疾患リスクは、生活習慣、食事などに大きく左右されます。

例えば、がんの発生にかかわる遺伝子要因は40%です。

血統がいいサラブレッドでも、環境や食事が悪ければ、駄馬になってしまうし、遺伝子に問題があっても、食事や環境をうまく補うことで、ダービーを制覇する可能性もあるのです。(運動の遺伝子要因は85%と言われています)

これをうまく使えば、SNPに注目した体質や病気へのかかりやすさなどの個人差を踏まえたオーダーメイド医療ができます。

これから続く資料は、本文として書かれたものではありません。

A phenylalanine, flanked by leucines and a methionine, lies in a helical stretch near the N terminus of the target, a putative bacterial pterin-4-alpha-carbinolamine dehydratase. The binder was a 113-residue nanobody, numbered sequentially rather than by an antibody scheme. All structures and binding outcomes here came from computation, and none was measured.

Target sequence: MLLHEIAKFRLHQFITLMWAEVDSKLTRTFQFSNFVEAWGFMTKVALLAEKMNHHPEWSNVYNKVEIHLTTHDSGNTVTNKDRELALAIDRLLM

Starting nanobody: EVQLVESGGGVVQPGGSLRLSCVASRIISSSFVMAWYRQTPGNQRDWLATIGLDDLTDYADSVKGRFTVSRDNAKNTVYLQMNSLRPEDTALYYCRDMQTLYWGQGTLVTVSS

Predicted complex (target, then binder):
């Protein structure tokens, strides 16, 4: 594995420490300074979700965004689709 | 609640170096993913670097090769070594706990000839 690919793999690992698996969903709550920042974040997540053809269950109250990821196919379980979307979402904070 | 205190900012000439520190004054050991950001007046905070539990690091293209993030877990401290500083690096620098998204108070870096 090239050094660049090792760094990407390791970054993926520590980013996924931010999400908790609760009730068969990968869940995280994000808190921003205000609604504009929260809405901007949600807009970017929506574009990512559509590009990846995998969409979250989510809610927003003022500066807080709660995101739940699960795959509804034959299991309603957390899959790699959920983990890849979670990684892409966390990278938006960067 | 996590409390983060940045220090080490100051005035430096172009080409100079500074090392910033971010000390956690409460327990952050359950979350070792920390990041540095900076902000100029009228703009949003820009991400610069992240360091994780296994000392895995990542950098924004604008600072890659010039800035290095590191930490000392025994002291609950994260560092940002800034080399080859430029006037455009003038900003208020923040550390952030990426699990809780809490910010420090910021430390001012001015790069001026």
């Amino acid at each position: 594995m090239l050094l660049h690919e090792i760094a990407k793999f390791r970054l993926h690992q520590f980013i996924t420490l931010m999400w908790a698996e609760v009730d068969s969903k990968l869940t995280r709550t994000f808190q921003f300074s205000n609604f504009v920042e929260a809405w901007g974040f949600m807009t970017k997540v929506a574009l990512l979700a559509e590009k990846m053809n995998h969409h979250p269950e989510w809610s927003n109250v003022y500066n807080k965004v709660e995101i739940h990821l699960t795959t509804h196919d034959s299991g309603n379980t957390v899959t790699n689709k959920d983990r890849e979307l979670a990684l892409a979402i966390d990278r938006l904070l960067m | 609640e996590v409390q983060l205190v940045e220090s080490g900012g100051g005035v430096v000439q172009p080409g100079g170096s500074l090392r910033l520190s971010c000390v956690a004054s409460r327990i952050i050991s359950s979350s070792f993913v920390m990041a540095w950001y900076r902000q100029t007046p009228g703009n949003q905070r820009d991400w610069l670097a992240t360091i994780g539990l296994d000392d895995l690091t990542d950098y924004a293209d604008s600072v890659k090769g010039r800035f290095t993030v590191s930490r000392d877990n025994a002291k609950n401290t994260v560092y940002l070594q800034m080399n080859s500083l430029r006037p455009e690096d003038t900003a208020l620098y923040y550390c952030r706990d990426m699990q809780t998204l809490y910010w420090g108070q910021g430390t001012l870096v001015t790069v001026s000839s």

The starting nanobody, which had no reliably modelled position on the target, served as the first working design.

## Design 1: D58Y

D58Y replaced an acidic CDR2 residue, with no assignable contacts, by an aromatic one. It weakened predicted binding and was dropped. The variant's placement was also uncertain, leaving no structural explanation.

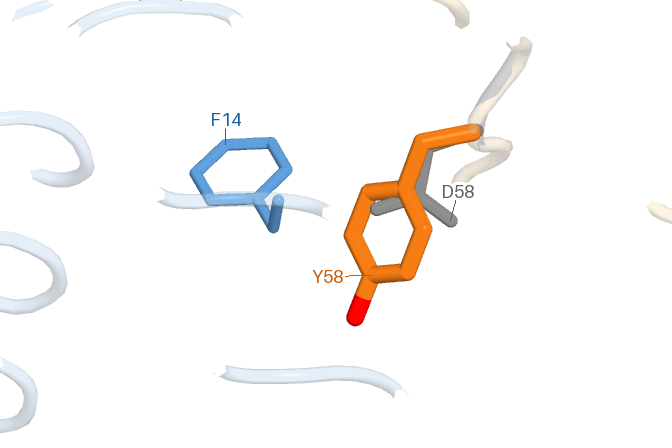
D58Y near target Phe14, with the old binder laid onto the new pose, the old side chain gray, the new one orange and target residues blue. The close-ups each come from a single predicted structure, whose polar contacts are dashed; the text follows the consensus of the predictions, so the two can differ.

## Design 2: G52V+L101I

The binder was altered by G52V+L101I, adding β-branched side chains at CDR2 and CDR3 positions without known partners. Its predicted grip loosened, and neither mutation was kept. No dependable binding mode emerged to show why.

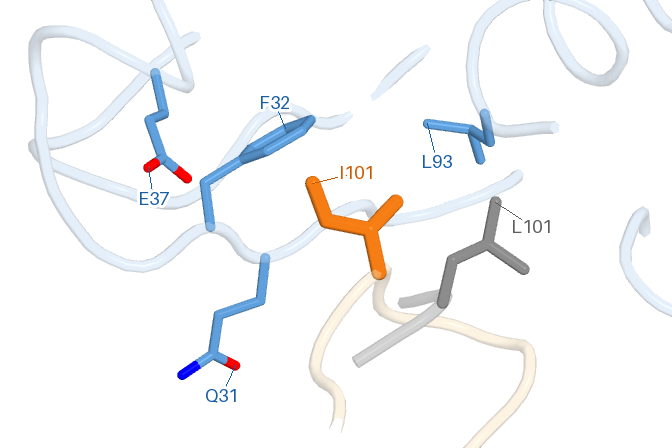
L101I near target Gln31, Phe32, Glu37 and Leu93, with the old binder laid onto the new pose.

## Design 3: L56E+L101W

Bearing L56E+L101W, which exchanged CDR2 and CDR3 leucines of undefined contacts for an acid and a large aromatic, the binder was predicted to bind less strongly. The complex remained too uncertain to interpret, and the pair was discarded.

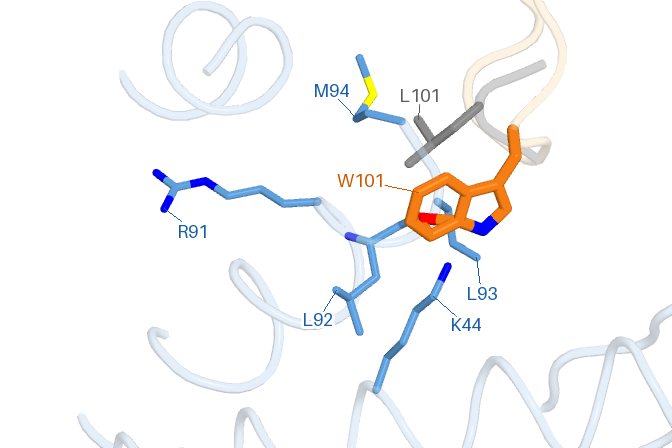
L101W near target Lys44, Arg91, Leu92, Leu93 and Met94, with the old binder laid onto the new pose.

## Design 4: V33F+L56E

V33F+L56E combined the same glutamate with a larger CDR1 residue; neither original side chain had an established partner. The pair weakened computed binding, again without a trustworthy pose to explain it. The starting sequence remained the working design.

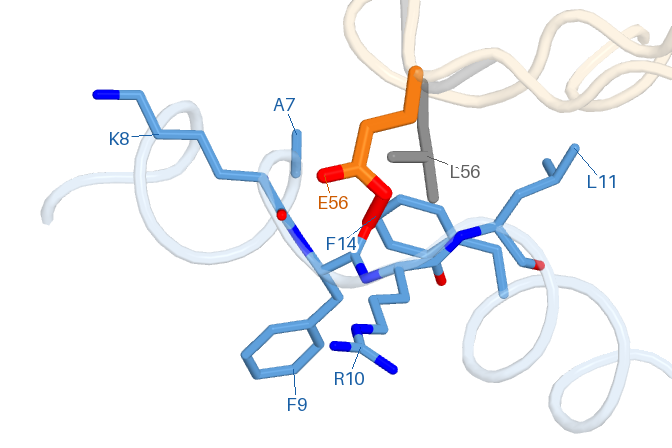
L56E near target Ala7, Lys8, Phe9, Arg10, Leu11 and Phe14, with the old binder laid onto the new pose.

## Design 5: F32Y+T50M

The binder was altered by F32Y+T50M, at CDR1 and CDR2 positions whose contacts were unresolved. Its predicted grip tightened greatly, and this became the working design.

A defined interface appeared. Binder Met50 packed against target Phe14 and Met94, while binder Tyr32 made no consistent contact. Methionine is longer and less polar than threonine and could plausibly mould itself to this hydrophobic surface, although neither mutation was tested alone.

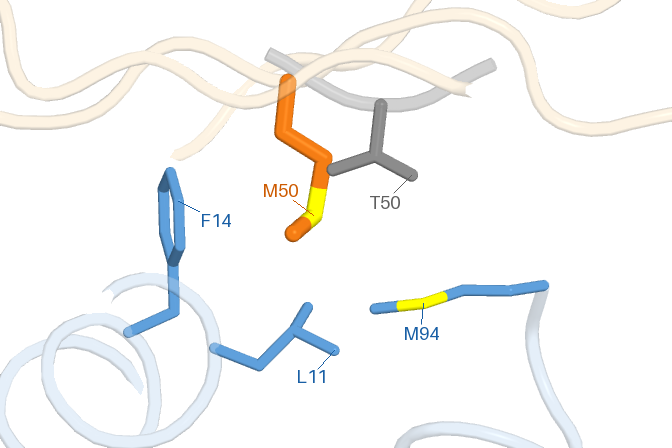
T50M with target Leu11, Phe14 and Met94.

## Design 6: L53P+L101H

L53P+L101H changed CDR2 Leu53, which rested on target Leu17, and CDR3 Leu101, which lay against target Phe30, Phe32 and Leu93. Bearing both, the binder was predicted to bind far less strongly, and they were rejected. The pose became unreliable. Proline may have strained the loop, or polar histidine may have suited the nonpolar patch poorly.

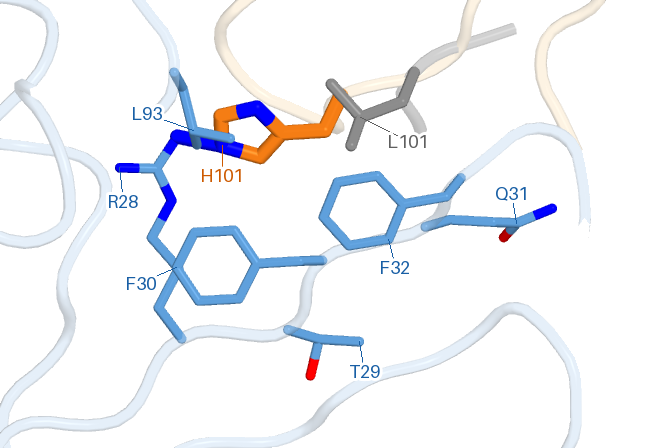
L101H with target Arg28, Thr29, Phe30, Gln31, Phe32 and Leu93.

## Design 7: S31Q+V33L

このように遺伝子の設計図以外の要素で人間の体や働きが変化する研究を「エピジェネティクス」と言っています。

ニュートリジェノミクス

さて、分子栄養学は、基質(鍵穴)と酵素(鍵)の親和性を補酵素で補う学問です。

酵素という鍵は遺伝子の設計図を基に作られます。

人によって鍵の形は少しずつ異なりますので、鍵穴にうまく入れない場合もあるのです。

その場合は、補酵素(グリース)を多めに使うことで解決することができます。

分子栄養学はビタミンを補酵素として使う学問なのです。

その分子栄養学にエピジェネティクスの考え方を取り入れようとする動きが広まっています。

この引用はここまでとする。